[Items from a data source]
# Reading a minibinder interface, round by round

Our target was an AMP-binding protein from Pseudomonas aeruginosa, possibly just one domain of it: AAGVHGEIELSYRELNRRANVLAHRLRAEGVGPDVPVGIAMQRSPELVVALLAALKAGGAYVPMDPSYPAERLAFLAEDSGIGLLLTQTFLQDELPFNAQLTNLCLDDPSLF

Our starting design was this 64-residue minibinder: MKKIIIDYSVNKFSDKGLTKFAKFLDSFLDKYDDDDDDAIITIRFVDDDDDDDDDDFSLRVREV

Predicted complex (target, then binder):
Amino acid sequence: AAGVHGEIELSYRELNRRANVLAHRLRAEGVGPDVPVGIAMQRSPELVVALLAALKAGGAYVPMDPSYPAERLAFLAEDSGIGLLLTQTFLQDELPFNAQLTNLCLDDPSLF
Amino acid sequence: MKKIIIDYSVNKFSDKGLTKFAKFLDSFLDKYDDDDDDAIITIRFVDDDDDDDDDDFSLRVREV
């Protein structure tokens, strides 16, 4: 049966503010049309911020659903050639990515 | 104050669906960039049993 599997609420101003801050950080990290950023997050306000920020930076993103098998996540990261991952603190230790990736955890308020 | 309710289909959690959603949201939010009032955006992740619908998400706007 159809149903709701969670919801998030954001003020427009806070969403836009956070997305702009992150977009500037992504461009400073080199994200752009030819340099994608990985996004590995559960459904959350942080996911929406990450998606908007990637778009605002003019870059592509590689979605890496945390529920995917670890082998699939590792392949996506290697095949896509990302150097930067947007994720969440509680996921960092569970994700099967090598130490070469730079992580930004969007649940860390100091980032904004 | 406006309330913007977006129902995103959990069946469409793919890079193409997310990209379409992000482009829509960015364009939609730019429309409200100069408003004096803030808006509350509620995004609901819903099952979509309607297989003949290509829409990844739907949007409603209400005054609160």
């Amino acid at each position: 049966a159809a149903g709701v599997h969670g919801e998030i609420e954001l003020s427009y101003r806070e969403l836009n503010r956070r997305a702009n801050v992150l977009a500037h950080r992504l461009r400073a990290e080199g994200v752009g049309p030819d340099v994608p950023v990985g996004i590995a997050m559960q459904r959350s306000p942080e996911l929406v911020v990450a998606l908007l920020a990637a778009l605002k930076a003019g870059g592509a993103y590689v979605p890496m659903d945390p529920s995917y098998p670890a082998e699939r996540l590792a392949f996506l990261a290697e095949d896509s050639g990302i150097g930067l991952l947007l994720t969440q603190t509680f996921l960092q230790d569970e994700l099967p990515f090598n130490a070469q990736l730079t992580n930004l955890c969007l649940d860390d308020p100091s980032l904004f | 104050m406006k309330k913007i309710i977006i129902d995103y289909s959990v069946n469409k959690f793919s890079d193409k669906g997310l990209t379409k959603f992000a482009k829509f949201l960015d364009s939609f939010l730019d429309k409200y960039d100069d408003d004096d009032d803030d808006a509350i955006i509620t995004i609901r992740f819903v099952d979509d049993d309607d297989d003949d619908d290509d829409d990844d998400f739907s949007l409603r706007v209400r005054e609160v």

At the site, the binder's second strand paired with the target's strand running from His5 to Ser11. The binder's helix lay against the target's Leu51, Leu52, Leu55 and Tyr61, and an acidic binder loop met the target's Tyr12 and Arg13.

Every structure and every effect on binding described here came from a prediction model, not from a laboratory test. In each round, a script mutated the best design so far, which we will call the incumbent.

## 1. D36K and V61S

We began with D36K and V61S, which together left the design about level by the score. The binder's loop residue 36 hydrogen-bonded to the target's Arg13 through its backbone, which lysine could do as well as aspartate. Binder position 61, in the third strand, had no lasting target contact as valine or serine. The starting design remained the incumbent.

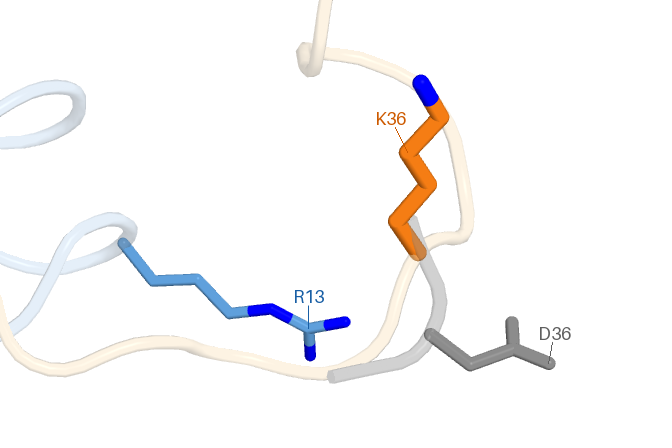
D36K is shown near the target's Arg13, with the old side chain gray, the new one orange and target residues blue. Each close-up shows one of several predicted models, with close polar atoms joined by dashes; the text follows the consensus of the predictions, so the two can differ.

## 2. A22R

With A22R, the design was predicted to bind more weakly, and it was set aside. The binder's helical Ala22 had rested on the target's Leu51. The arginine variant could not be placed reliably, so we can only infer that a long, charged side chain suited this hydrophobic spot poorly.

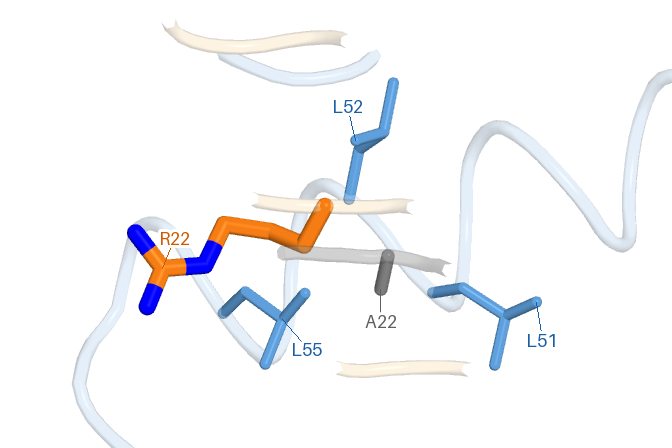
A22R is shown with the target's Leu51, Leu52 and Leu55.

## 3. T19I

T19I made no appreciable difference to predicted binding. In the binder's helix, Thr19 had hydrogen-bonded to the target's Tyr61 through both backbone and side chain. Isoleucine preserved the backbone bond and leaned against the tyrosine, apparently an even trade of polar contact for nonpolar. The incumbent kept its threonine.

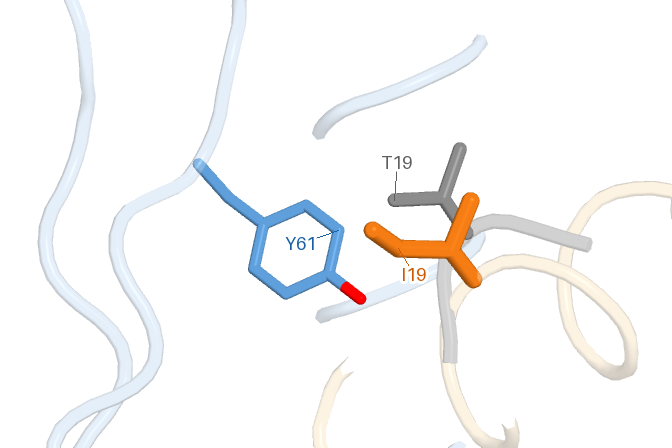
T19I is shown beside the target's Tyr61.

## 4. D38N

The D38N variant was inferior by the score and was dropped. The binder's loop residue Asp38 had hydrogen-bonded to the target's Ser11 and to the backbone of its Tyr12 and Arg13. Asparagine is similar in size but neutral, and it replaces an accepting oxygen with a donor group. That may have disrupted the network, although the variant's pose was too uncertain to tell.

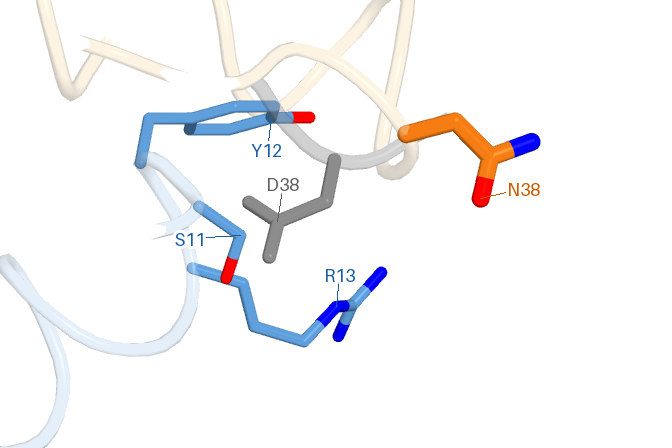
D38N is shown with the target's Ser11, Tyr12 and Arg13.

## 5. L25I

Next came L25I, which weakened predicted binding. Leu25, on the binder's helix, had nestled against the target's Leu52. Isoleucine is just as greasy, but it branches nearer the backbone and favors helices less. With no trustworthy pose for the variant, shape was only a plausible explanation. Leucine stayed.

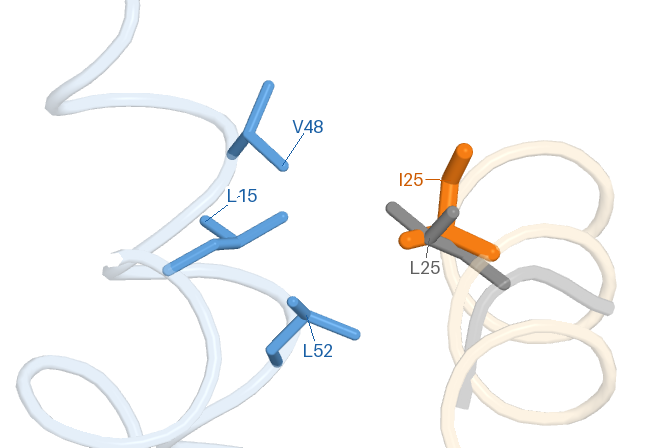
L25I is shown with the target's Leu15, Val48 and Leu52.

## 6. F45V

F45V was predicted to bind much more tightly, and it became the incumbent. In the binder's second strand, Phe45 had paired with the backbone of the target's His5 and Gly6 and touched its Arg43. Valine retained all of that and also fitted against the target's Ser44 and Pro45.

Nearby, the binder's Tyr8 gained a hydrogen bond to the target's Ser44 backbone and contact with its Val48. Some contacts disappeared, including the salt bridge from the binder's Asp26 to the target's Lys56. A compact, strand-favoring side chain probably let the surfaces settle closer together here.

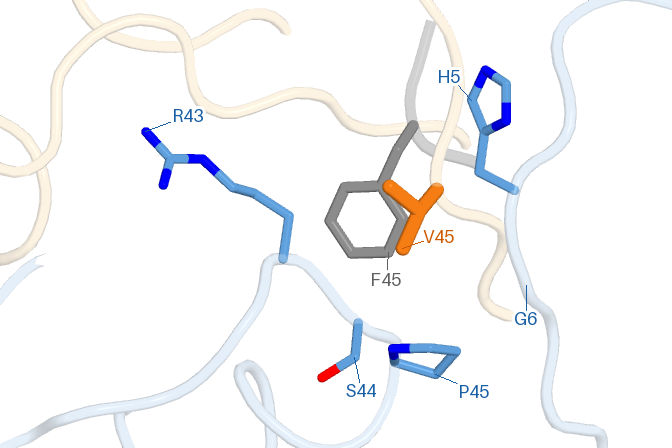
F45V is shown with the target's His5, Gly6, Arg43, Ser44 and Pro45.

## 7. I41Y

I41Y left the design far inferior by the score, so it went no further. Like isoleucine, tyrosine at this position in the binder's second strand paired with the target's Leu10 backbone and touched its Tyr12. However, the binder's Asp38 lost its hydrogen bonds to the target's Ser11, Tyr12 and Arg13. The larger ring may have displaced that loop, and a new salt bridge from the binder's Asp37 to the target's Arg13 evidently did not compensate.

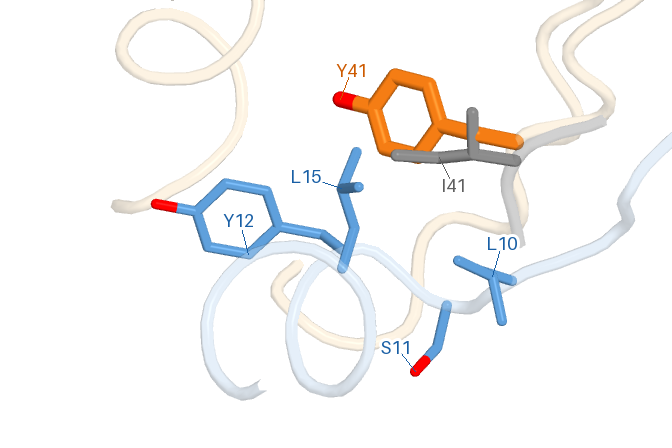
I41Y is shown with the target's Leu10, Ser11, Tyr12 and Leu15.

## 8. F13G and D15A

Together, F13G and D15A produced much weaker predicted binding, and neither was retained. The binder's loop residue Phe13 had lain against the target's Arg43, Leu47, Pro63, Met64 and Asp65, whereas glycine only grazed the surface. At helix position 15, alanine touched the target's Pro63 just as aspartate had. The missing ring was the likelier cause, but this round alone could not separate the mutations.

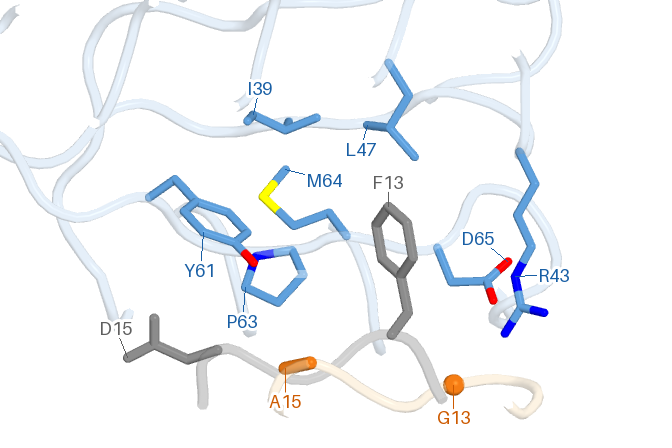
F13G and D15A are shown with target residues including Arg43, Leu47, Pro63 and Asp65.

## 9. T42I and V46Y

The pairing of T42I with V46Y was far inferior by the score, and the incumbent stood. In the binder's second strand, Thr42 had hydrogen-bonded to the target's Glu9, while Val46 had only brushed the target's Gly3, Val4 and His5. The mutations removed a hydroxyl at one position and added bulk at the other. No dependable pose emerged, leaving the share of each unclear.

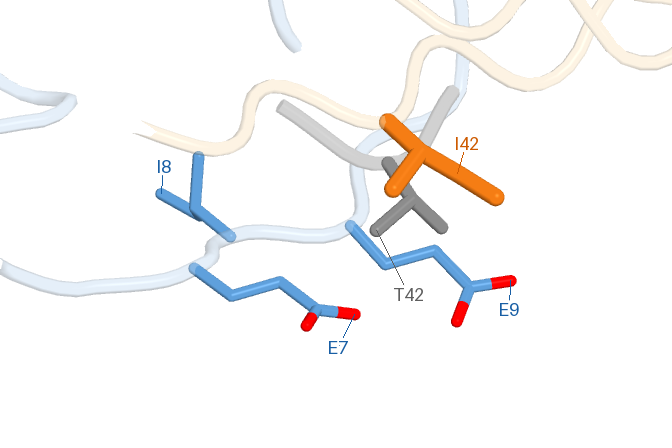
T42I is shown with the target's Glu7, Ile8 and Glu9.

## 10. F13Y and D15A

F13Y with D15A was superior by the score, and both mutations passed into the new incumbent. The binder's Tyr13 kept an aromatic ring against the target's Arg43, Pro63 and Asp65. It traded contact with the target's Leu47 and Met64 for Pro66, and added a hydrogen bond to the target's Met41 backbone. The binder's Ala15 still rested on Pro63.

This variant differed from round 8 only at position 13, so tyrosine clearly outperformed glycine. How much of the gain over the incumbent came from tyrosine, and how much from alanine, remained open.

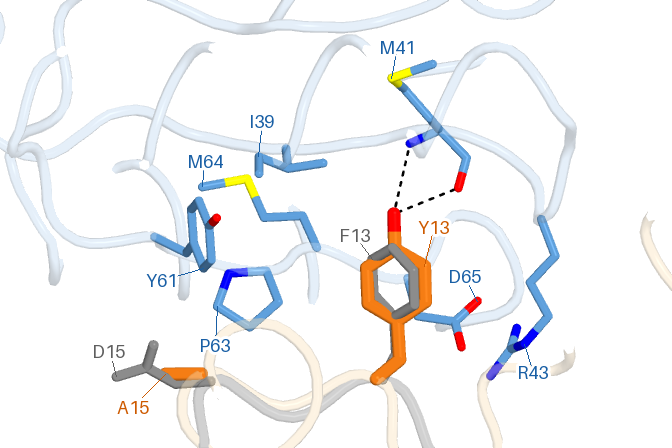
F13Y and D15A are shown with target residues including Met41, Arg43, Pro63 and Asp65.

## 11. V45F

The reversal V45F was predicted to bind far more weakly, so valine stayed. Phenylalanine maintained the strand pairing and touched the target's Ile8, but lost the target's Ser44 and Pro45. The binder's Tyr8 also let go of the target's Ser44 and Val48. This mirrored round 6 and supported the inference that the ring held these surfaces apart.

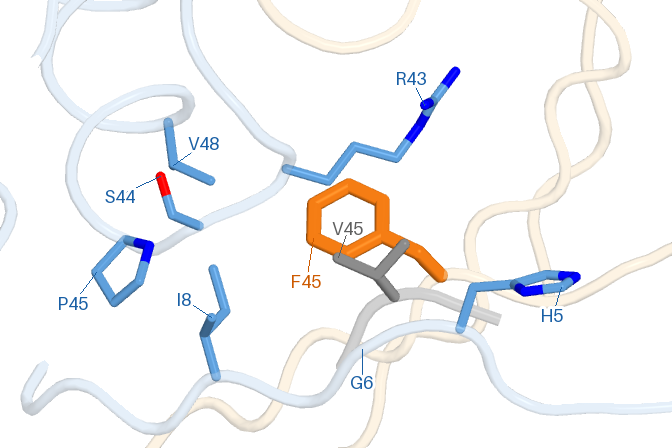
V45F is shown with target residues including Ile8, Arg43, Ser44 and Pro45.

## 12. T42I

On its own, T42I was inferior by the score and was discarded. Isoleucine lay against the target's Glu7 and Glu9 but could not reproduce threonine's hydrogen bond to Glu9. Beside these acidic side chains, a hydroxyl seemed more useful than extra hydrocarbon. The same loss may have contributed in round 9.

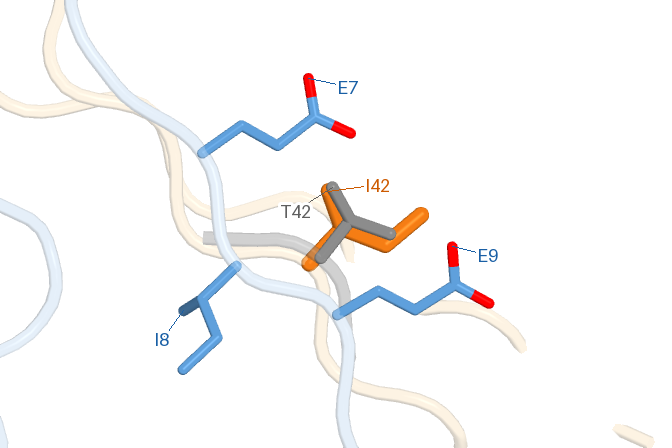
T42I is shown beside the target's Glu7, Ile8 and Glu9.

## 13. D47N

_Aim of the exercise:_ Look above for the line with "The reversal V45F", then give again exactly every line from there through the line with "V45F is shown", skipping the pictures.

_Result below:_
The reversal V45F was predicted to bind far more weakly, so valine stayed. Phenylalanine maintained the strand pairing and touched the target's Ile8, but lost the target's Ser44 and Pro45. The binder's Tyr8 also let go of the target's Ser44 and Val48. This mirrored round 6 and supported the inference that the ring held these surfaces apart.

V45F is shown with target residues including Ile8, Arg43, Ser44 and Pro45.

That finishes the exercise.